(Stored dataset items)
::::::
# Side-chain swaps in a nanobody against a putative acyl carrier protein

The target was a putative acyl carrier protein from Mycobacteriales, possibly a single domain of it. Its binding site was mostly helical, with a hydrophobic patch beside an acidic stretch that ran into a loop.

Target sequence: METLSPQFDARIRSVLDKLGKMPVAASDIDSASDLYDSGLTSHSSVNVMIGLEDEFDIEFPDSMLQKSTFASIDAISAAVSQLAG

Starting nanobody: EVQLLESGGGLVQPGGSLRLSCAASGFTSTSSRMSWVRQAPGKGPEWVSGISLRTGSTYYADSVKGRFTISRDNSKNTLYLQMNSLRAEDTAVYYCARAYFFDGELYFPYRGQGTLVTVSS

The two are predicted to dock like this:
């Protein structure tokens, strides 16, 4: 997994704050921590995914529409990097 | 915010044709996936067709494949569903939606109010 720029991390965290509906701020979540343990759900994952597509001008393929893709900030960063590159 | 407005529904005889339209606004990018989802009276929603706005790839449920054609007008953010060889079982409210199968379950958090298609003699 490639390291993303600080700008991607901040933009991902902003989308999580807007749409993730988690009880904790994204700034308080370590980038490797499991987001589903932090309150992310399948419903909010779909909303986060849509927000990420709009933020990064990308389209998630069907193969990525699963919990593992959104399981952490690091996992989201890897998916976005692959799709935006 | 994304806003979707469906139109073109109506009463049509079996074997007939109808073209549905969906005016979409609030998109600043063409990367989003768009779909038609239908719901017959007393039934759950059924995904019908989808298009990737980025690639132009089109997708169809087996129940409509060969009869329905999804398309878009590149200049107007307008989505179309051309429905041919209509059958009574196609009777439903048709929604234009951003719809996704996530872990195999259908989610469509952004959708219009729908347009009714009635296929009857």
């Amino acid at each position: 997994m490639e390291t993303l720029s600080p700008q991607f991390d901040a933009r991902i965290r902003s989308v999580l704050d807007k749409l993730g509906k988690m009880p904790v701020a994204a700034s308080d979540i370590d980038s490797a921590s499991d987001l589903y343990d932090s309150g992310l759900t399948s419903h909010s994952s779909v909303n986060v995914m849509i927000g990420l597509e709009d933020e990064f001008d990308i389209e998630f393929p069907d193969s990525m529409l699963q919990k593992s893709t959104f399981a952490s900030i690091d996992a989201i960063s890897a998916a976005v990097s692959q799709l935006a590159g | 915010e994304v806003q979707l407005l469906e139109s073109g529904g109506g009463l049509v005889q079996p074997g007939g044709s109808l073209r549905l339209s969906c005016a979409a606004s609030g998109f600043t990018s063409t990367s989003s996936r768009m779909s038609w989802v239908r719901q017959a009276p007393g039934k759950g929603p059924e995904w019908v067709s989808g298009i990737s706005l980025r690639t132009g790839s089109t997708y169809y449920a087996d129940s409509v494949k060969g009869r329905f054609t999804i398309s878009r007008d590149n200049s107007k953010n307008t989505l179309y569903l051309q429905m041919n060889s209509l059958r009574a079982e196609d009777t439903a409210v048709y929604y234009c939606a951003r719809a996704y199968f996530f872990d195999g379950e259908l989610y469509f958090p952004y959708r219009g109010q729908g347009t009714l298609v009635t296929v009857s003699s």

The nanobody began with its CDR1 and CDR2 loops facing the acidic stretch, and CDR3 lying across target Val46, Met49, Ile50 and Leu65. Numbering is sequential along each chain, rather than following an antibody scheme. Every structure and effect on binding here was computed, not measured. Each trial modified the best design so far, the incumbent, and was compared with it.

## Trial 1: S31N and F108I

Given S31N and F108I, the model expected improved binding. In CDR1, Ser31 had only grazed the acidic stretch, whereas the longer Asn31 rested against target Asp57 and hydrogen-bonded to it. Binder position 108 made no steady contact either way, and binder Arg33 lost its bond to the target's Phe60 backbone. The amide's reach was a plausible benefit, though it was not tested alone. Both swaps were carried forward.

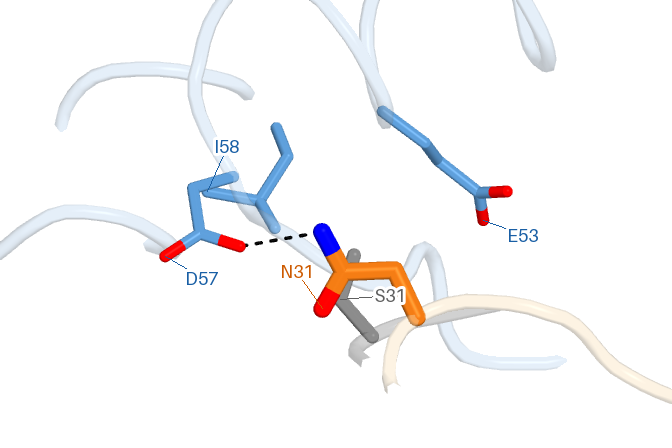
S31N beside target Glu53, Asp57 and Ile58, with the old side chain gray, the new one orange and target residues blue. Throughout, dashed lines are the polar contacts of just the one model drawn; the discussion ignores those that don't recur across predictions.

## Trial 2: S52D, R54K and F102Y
::::::
**Exercise prompt:** What is needed is an exact copy of the lines from the line with "Given S31N and" to the end of the data above, both included, without any pictures.

**Task result:**
Given S31N and F108I, the model expected improved binding. In CDR1, Ser31 had only grazed the acidic stretch, whereas the longer Asn31 rested against target Asp57 and hydrogen-bonded to it. Binder position 108 made no steady contact either way, and binder Arg33 lost its bond to the target's Phe60 backbone. The amide's reach was a plausible benefit, though it was not tested alone. Both swaps were carried forward.

S31N beside target Glu53, Asp57 and Ile58, with the old side chain gray, the new one orange and target residues blue. Throughout, dashed lines are the polar contacts of just the one model drawn; the discussion ignores those that don't recur across predictions.

## Trial 2: S52D, R54K and F102Y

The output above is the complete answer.